-- Action item --
Which lines of the data contain the string "minibinder"? Copy every one of them.
(Beginning of Data for the task)
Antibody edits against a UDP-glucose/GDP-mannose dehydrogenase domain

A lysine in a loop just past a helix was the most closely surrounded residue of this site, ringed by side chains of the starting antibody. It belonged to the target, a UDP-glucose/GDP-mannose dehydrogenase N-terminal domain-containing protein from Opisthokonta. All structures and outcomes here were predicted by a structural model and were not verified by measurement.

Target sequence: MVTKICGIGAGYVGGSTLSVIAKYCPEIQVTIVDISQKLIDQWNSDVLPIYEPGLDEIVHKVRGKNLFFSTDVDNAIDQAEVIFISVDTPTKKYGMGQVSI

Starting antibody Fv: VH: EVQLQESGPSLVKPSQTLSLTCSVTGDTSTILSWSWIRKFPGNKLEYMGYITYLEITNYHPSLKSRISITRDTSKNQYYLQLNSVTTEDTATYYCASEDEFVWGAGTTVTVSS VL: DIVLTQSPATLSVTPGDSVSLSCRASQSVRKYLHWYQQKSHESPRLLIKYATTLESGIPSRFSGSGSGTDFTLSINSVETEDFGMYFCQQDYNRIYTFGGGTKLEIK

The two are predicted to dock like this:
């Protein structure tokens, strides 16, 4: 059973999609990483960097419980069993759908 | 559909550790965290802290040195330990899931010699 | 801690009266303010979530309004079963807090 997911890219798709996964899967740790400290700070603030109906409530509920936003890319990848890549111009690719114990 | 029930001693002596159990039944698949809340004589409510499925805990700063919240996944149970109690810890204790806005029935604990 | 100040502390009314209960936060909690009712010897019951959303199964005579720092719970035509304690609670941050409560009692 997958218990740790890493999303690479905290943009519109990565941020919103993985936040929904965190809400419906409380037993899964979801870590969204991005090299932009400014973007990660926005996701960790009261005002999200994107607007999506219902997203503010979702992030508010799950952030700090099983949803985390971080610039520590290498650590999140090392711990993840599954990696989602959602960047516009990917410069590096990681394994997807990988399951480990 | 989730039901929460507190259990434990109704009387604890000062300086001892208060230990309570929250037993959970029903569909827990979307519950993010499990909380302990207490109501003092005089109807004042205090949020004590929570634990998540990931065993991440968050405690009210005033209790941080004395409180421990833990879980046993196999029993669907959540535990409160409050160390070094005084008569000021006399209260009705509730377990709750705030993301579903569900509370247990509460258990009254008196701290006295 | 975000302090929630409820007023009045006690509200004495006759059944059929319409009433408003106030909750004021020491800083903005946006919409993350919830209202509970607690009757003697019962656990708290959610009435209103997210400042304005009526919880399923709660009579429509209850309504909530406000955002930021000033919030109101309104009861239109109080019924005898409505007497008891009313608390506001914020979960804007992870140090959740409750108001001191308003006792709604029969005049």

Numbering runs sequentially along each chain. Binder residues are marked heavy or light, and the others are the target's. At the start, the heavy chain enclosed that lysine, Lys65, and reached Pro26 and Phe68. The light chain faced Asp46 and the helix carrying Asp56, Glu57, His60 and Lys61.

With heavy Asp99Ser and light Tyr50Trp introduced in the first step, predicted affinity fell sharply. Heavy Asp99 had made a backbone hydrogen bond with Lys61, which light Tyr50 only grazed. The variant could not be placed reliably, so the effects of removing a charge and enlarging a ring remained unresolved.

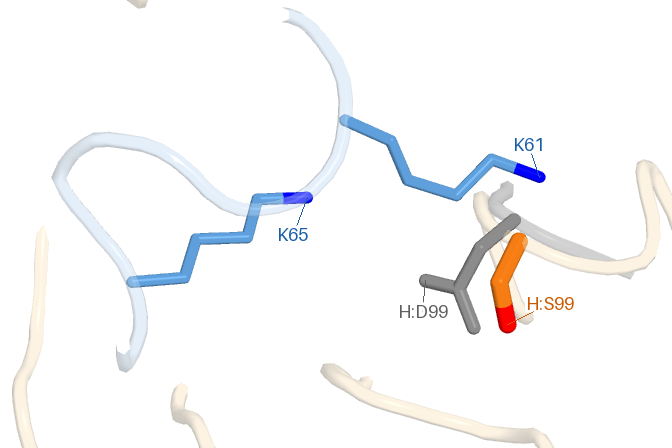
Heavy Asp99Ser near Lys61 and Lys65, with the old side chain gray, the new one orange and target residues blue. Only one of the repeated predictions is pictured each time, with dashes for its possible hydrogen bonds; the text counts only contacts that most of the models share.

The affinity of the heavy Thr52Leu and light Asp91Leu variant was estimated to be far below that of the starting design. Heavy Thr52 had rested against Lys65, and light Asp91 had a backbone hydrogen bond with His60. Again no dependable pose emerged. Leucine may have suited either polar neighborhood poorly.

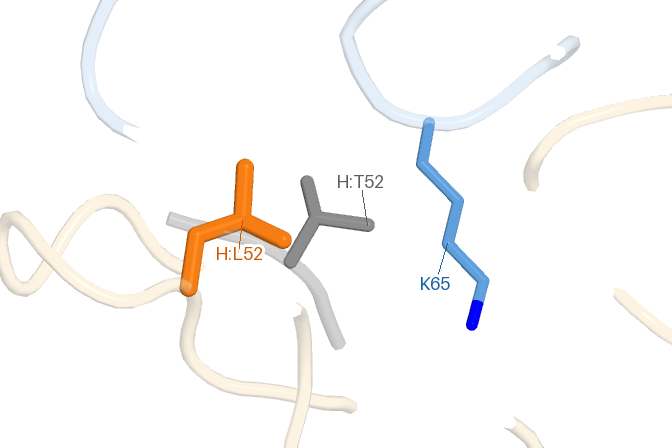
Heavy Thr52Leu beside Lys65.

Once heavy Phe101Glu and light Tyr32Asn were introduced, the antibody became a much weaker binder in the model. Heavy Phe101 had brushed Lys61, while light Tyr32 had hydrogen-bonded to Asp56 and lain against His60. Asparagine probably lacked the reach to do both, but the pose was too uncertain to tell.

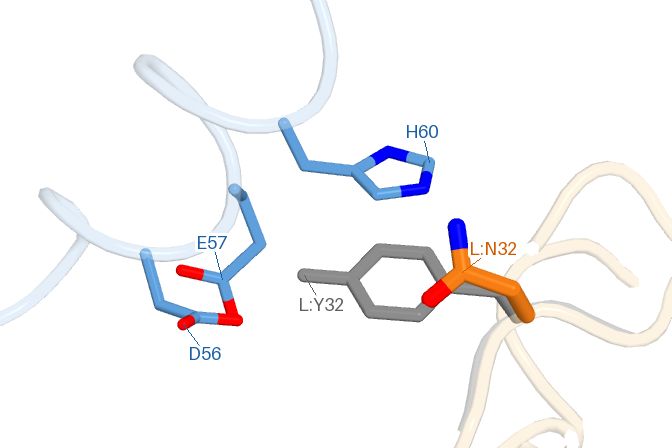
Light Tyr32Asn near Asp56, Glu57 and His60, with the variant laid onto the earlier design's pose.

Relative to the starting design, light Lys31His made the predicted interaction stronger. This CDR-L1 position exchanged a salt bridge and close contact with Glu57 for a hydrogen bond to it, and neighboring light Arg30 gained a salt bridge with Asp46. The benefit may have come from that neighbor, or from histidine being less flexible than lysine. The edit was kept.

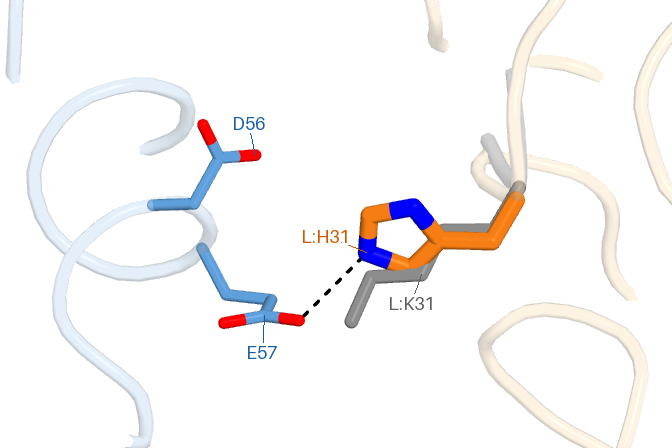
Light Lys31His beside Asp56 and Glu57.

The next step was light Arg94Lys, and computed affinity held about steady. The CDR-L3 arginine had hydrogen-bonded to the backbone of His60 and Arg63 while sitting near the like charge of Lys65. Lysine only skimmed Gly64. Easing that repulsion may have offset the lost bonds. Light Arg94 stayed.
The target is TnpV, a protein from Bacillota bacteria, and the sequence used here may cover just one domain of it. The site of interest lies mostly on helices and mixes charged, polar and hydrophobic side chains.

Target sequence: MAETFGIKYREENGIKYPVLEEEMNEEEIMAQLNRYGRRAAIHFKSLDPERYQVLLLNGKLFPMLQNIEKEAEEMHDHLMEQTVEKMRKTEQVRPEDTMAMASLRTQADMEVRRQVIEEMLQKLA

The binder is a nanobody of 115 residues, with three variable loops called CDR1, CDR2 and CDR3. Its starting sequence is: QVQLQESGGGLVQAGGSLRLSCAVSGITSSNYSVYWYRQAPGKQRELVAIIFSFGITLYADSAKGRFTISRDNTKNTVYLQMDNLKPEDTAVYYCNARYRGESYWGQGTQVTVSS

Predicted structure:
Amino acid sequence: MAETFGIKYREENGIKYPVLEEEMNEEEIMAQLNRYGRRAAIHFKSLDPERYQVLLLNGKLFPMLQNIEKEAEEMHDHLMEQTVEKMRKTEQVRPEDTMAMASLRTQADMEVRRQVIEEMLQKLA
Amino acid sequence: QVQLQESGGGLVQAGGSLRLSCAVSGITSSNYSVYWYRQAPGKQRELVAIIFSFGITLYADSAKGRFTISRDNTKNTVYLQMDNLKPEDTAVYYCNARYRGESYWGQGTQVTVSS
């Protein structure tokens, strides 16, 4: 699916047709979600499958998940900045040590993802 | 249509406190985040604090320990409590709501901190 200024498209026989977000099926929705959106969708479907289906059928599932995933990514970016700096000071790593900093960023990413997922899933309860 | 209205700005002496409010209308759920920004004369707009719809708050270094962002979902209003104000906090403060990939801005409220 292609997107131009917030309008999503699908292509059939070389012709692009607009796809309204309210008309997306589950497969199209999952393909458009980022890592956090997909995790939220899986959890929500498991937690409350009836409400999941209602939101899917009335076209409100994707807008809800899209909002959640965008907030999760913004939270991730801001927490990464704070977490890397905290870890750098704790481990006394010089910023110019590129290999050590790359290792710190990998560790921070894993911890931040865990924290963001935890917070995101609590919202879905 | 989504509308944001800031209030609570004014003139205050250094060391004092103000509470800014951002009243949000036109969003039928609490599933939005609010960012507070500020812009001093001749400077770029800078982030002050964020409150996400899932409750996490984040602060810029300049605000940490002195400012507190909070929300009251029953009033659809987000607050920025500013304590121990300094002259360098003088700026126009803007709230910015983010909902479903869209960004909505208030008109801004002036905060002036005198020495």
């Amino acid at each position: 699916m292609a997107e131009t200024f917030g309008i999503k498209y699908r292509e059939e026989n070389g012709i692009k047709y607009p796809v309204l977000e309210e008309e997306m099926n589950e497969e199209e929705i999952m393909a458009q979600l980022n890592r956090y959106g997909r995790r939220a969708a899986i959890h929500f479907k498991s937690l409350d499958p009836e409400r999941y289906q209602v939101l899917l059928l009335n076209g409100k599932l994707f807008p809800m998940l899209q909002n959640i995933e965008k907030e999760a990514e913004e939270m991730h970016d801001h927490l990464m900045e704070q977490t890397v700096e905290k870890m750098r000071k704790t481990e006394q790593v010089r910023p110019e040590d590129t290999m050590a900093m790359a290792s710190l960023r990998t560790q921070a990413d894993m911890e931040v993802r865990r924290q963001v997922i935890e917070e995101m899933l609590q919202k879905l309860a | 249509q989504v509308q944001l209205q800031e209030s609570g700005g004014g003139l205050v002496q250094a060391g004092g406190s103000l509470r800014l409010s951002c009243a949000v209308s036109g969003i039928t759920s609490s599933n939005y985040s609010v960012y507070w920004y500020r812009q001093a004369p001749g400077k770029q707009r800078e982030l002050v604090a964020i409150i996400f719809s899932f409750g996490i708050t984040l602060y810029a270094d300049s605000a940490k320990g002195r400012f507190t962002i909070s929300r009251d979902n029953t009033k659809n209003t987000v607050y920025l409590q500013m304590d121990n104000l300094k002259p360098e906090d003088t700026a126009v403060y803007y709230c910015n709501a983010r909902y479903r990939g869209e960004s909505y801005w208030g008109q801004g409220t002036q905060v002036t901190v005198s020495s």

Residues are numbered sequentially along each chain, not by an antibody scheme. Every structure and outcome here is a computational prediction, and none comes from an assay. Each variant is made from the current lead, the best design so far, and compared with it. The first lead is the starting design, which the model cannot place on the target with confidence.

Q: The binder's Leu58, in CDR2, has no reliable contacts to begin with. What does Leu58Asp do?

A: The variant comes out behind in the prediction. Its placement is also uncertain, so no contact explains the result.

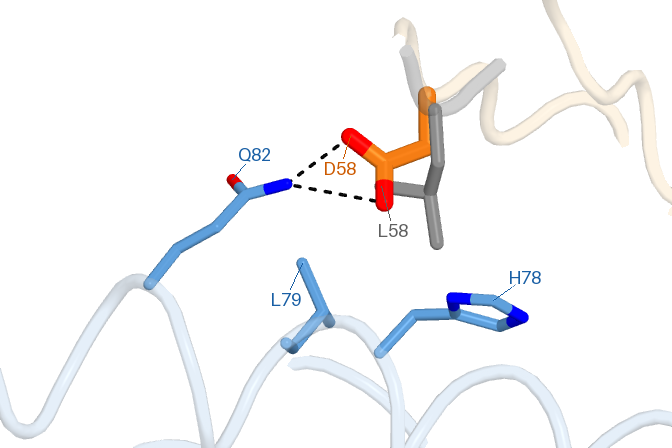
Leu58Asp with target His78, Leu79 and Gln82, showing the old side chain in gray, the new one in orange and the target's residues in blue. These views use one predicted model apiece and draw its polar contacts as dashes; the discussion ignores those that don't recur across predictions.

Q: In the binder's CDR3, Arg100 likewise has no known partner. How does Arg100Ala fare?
(End of Data for the task)
(Beginning of Data for the task)
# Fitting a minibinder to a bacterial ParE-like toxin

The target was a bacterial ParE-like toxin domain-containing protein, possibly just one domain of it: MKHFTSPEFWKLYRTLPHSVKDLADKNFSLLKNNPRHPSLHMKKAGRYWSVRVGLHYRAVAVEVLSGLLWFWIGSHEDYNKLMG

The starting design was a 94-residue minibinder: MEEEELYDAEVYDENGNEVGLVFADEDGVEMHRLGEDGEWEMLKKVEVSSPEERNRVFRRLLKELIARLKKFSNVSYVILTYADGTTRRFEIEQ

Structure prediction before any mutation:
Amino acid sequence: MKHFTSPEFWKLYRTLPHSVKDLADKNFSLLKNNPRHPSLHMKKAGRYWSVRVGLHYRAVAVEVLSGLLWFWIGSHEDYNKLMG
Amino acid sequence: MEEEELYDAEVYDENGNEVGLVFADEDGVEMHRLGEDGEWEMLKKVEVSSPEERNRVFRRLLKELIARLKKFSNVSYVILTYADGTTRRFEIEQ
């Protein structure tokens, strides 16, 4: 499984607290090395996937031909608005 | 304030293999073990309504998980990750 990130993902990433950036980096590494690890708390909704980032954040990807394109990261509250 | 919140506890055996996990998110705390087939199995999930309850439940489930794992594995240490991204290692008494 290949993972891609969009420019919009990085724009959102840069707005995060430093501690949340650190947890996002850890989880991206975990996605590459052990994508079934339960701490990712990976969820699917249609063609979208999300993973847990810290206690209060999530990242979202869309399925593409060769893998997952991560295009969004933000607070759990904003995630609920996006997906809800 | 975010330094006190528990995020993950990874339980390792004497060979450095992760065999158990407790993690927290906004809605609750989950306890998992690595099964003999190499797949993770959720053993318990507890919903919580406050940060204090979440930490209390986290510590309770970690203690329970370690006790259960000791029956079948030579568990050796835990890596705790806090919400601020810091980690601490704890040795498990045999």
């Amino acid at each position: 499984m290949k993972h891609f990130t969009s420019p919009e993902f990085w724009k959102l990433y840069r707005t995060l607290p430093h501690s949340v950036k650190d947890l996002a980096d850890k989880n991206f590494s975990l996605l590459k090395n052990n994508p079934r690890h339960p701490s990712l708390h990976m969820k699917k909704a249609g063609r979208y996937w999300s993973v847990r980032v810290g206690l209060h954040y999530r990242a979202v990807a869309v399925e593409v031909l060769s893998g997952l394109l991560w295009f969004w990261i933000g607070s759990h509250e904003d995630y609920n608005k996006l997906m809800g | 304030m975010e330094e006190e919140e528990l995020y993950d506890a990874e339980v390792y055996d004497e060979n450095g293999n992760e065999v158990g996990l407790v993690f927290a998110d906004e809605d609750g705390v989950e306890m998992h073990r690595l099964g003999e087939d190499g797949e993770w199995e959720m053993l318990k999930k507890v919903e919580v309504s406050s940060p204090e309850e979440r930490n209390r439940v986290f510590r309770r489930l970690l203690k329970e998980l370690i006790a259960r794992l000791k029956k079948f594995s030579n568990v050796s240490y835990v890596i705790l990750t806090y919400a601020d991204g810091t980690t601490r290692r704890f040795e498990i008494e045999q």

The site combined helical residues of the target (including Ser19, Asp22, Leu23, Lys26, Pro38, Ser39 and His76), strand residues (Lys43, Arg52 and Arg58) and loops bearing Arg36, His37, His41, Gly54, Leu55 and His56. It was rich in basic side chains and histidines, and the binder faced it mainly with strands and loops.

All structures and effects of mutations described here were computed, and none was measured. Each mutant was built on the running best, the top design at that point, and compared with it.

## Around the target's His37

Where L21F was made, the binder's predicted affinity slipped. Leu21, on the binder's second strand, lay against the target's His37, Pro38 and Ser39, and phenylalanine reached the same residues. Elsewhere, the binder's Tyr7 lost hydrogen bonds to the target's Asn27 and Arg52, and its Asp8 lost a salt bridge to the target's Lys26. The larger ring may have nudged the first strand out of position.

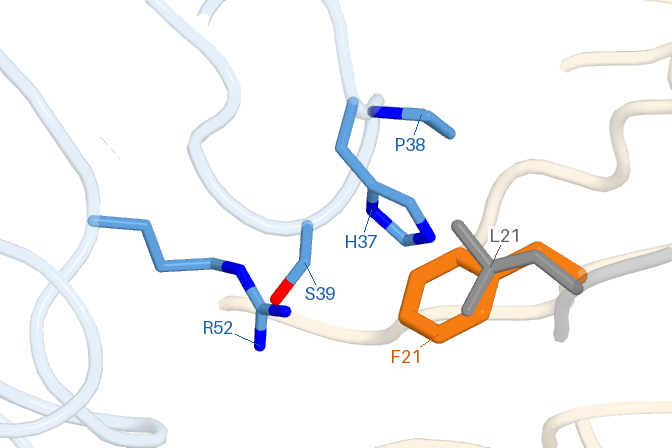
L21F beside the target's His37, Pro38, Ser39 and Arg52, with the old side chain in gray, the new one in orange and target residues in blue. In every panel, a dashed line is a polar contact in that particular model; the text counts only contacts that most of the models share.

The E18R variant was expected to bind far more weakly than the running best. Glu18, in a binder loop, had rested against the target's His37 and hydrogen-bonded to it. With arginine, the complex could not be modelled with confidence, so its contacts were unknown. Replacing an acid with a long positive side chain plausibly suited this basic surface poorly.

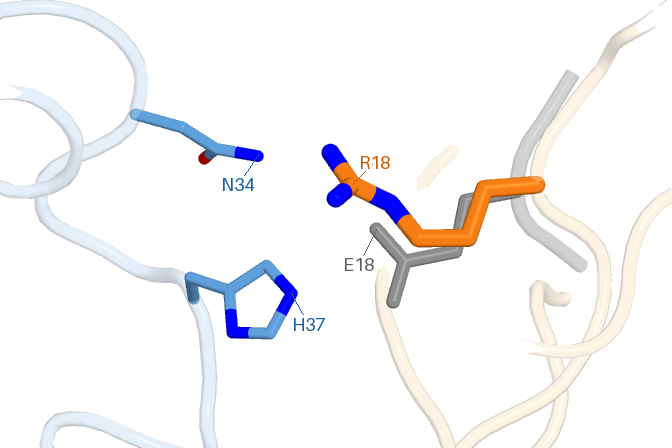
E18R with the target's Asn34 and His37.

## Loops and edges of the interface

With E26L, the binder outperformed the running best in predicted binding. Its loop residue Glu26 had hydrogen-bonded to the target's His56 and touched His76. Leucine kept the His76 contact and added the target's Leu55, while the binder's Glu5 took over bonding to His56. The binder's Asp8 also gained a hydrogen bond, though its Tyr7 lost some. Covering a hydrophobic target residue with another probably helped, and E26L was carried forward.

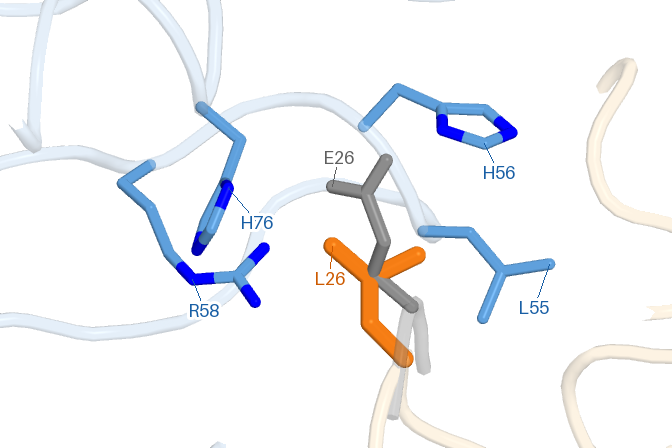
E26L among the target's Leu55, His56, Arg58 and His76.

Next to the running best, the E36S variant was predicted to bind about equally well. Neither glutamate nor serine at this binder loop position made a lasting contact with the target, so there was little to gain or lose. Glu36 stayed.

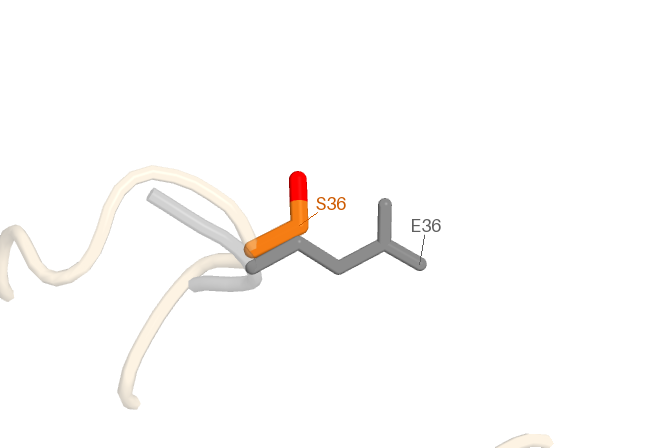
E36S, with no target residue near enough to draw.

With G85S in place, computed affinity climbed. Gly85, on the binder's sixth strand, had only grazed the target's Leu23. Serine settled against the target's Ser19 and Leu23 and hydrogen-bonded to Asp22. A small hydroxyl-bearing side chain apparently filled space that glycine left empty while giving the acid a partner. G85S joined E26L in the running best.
(End of Data for the task)
-- The answer --
# Fitting a minibinder to a bacterial ParE-like toxin
The starting design was a 94-residue minibinder: MEEEELYDAEVYDENGNEVGLVFADEDGVEMHRLGEDGEWEMLKKVEVSSPEERNRVFRRLLKELIARLKKFSNVSYVILTYADGTTRRFEIEQ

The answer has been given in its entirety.